Востановление реальной динамики процессов посредством сканирующей микроскопии

А. В. ЕРШОВА

Научный руководитель – Ю. Н. ЗАХАРОВ, к. ф.-м. н., доцент

Нижегородский государственный университет им. Н. И.  Лобачевского

восстановление реальной динамики
процессов посредством сканирующей
микроскопии

При изучении функциональной активности клеток мозга методом флуоресцентной микроскопии актуальным является получение верных численных данных о динамике концентрации ионов кальция. При использовании ЛСКМ времена сканирования задаются и указываются программным обеспечением ПК, управляющим оборудованием. Однако без учета реального функционирования прибора можно неадекватно интерпретировать указанные параметры. Кроме того, характеристики из программного обеспечения нуждаются в калибровке для получения истинных значений. Было проведено изучение временных характеристик сканирования целых кадров, отдельных линий и точек кадра, установлено соотношение этих данных реальным. В полученном соотношении выделен линейный участок динамического диапазона и описаны нелинейные участки. Полученная информация позволяет делать верные выводы о результатах проводимых исследований.

В работе рассматривается проблема получения верных количественных данных экспериментов по исследованию процессов передачи сигналов в нейрон-глиальных сетях, проводимых на клетках гиппокампа мышей и крыс с использованием лазерного сканирующего конфокального микроскопа.

При изучении функциональной активности клеток мозга методом флуоресцентной микроскопии актуальным является получение информации о динамике концентрации ионов кальция, которые играют большую роль в жизнедеятельности клеток и передаче информации.

В данном случае преимущество конфокальной микроскопии в том, что она обеспечивает увеличение контраста изображения, которое приводит к возможности разрешения объектов, имеющих разницу в интенсивности флуоресценции до 256:1. Также в конфокальной микроскопии несколько улучшается разрешение в плоскости объекта (в 1.5 раза) и достигается высокое разрешение вдоль оптической оси [1].

Управление всей системой, получение, обработка и хранение изображений осуществляется компьютером. Процесс получения сканируемых изображений складывается из следующих стадий: позиционирования сфокусированного лазерного пучка на определенной точке объекта и перемещении его между отдельными точками строк растра. Времена сканирования задаются и указываются программным обеспечением (ПО) LSM 510 DuoScan. Освещение осуществляется в импульсном режиме, который включает в себя стадию затемнения, приходящегося на перестройку оптической системы от точки к точке. Поэтому без учета реального функционирования прибора указываемые параметры можно неадекватно интерпретировать. Таким образом, характеристики из программного обеспечения нуждаются в калибровке для получения истинных значений, необходимых при обработке изображений с целью получения количественной информации в изучаемых процессах.

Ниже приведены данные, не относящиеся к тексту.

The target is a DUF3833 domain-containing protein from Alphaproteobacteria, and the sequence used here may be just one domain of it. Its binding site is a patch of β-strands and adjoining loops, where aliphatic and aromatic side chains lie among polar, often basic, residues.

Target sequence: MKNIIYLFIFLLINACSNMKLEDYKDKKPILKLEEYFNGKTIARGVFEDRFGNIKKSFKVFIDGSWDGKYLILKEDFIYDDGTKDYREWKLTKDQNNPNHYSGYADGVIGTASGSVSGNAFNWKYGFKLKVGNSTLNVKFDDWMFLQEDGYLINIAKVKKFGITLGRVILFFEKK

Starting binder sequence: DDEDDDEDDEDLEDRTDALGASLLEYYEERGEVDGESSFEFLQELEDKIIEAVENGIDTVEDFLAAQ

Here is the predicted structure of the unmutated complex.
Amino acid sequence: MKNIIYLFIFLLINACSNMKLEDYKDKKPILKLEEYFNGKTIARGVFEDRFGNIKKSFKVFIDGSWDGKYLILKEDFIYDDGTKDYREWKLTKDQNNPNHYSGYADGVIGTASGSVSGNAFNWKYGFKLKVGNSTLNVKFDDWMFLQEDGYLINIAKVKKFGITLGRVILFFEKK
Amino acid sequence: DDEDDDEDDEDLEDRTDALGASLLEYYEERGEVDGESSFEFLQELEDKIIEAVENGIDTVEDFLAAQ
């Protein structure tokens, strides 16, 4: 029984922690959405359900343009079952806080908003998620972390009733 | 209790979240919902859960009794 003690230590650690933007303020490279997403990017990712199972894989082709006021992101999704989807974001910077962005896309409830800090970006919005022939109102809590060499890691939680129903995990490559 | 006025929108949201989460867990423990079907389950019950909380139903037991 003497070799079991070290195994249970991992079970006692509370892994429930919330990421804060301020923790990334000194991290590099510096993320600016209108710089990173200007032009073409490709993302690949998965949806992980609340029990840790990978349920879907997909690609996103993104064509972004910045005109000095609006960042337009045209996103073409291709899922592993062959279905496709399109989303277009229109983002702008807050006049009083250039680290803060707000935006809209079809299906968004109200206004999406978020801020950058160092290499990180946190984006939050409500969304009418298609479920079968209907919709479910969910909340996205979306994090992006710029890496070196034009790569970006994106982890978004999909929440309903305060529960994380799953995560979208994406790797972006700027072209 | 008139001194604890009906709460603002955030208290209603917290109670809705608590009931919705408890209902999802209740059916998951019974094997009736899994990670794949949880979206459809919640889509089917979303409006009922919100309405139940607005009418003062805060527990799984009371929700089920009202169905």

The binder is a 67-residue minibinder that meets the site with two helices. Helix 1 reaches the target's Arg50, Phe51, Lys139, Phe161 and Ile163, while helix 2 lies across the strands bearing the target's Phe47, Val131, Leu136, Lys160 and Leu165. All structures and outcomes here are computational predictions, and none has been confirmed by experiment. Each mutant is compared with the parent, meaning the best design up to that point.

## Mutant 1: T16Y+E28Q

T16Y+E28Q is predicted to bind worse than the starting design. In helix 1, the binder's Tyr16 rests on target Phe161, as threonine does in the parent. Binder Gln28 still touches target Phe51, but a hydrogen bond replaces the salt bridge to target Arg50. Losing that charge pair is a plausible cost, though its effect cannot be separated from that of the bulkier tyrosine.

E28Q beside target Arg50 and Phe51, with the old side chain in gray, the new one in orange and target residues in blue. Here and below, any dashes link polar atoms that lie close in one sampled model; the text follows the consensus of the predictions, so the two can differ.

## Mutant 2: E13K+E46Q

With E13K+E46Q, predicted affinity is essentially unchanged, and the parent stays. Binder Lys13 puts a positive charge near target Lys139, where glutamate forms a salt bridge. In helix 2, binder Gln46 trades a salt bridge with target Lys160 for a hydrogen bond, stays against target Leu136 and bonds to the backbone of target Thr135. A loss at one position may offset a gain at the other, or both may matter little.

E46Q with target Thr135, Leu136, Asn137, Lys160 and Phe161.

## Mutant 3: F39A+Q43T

Изучение временных характеристик сканирования выявило различие в скважности освещения поля объекта сканирующей системой микроскопа при различных значениях разрешения и ширины поля зрения, а также в зависимости от скорости сканирования. В полученном соотношении выделен линейный участок динамического диапазона и описаны нелинейные участки. К сожалению, не удается представить зависимость времени перестройки между отдельными строками от скорости сканирования, увеличения и дискретизации в виде простой функции, поэтому были составлены таблицы этих значений для случая построчного сканирования без изменения направления движения луча лазера и его возвратно-поступательного движения. Также измерено распределение времени облучения всего кадра и возврата к началу следующего кадра от устанавливаемых параметров сканирования. В результате установлено соотношение между реальными временными характеристиками сканирования и данными, приводимыми в окне интерфейса программного обеспечения, управляющего процессом сканирования.

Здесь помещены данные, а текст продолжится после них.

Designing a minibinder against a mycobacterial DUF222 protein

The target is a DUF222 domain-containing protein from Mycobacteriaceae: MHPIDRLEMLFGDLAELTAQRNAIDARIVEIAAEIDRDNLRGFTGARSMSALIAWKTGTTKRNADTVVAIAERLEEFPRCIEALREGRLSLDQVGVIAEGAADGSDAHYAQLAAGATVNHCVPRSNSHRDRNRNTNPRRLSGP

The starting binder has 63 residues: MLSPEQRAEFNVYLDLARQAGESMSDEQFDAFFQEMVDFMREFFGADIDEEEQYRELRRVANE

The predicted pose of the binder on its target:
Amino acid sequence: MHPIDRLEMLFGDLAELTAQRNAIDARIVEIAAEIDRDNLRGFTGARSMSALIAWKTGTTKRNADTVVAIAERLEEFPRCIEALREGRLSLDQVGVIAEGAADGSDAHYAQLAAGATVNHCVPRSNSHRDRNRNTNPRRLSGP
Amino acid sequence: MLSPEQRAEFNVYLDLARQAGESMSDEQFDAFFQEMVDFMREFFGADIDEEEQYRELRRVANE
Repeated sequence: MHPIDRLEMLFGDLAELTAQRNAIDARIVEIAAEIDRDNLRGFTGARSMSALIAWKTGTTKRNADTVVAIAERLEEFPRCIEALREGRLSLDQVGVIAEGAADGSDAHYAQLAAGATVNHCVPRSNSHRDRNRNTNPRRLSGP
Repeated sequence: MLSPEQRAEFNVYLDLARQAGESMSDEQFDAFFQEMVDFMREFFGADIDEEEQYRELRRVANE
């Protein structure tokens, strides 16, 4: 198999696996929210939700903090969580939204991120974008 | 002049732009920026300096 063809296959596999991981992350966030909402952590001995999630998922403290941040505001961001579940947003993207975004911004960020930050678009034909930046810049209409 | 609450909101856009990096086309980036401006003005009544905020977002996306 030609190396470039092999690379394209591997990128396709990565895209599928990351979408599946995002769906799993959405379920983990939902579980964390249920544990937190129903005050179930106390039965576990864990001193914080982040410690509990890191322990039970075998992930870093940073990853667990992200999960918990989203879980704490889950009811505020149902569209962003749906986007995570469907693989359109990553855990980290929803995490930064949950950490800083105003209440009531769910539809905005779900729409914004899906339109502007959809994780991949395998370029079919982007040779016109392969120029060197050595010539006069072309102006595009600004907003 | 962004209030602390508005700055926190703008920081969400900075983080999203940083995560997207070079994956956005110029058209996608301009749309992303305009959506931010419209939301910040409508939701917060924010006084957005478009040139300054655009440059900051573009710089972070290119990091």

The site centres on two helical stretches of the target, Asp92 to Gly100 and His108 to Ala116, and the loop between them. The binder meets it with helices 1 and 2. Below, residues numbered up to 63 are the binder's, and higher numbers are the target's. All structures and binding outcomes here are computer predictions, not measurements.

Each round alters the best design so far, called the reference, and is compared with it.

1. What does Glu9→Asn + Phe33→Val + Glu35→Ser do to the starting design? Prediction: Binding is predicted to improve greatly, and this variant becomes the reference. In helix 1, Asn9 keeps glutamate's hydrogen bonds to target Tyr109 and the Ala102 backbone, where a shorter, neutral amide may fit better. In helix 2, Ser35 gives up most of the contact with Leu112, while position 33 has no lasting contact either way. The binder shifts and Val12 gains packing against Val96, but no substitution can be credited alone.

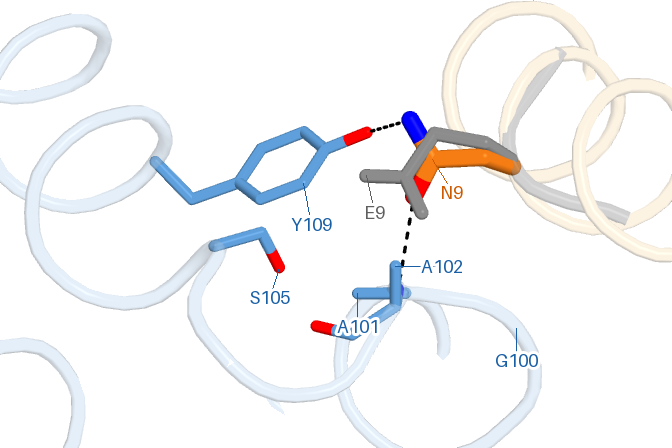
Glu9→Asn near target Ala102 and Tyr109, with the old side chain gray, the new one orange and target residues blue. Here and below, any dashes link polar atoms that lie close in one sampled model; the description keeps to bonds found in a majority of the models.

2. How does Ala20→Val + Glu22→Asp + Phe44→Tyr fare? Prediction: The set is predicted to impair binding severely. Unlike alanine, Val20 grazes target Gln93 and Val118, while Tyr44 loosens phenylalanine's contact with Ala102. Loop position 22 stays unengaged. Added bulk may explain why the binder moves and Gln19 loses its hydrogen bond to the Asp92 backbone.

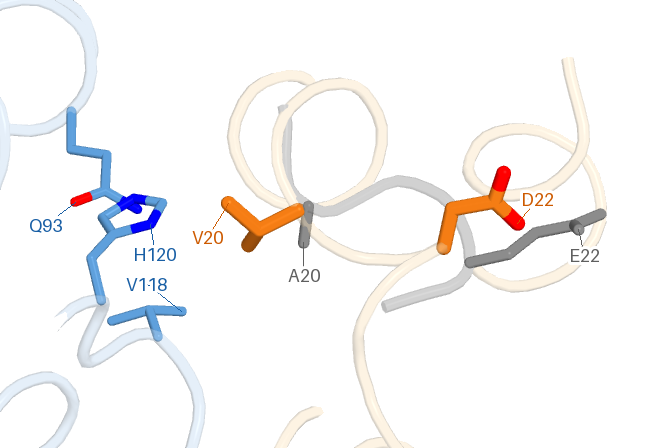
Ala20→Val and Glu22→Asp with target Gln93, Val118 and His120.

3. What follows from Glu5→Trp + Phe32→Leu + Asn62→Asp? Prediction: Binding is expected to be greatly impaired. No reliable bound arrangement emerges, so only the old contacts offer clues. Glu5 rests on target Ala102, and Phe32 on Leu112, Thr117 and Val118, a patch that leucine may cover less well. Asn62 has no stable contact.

Аналогичные проблемы возникают при попытке вычислить реальную мощность облучения объектов лазерами, так как приводимые в окне управления значения пропускания фильтра нелинейно связаны с выходной мощностью под объективом микроскопа. На самом деле нужно учитывать коэффициент пропускания всей оптической схемы, который зависит от длины волны и применяемого объектива. Также для этого было определено распределение мощности по отдельным линиями лазеров. Проведенные измерения позволяют определять реальные значения физических параметров микроскопа.

Список литературы

1. Webb R. H. Confocal optical microscopy // Rep. Prog. Phys. P.427-471.